Up close but far away the night, which is felt most at night, is unreal. A thing
I cannot reach but know is there. All my life I have been invisible. Been waiting
to be called a home. To recognize the song of earth – the branch the brook
the streaming the snapping – without having ever to discern the sound. The Great
Barrier Reef, black bodies, the Giant Ibis. Tonight, to be the poem written
in the back of a book at a time when the poet would rather be held by someone
he fiercely loves is the goal. We are all amateurs of plot. Like many others leading
up to this week, this week America is drowning. An epic poem about the body
aching all the time. About not wanting to die. About wanting to live forever
comes on and no one is singing along. No one knows the words to disillusion-
ment. It is 39º tonight. And raining. The government is shutting down tomorrow.

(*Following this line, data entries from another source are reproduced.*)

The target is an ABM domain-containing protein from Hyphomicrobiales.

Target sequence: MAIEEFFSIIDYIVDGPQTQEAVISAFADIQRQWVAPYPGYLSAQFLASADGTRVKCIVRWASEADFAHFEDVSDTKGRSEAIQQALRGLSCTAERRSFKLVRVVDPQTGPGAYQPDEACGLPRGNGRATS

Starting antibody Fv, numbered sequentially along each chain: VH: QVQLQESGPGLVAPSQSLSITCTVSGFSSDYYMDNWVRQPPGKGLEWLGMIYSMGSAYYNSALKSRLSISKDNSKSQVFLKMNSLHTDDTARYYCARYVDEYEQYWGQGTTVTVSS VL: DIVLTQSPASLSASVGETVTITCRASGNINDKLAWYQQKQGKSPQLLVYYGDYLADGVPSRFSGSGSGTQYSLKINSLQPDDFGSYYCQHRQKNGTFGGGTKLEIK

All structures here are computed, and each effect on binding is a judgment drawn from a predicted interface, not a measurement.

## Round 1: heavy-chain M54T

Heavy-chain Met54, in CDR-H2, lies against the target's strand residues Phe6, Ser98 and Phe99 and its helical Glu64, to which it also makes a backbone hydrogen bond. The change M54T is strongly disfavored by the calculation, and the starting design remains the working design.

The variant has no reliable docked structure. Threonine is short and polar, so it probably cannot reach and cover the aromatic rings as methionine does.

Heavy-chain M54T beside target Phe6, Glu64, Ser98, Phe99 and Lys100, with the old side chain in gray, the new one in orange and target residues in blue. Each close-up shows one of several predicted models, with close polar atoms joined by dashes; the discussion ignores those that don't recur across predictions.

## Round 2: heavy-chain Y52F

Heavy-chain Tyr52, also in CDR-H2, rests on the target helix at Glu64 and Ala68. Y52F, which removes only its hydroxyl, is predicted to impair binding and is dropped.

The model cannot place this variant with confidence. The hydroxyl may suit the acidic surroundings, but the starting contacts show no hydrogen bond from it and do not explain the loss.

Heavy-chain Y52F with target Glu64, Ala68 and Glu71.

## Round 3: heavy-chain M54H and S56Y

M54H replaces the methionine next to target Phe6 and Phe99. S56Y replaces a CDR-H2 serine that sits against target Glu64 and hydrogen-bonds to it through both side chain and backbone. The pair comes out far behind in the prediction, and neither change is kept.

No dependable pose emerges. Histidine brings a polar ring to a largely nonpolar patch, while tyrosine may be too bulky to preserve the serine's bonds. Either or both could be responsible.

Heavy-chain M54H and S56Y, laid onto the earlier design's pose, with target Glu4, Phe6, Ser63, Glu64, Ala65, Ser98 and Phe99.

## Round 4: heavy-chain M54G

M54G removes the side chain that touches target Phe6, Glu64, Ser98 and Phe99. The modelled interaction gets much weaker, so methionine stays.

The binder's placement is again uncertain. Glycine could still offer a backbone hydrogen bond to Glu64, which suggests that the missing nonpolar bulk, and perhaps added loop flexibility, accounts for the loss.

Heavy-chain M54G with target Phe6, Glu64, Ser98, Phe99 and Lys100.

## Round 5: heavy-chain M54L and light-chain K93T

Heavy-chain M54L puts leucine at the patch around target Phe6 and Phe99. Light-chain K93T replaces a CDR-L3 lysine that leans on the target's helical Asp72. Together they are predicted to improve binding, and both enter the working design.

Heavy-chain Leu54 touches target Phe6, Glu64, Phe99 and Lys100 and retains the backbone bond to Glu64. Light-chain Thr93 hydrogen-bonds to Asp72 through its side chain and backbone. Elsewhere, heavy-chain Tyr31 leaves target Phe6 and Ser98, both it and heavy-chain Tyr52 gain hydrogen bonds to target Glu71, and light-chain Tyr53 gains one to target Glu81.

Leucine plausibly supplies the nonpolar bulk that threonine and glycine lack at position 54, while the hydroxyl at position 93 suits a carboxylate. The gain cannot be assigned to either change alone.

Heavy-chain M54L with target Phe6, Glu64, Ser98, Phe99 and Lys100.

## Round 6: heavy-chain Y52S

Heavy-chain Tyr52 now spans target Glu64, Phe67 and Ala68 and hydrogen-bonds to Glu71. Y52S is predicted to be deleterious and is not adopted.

There are child refugees dying of dehydration while $3 million dollars are crowd
surfed in support of a wall along the southern border of this doleful place. Kiribati
will soon be no longer. 50-foot waves taunt California’s coast. At this rate, we
cannot save the Maldives. Everything is disappearing slowly before our eyes.
What would it mean to be the poem and not the poet? In what way would I be saved
from all of this? I am trying to see what it takes to withstand the elements
of survival. To convert glycogen into glucose is the body’s greatest invention.
I am learning to sit within an image. To survive cold winters. To be the first
thing moving, as the ice around me thaws, with sound escaping my throat.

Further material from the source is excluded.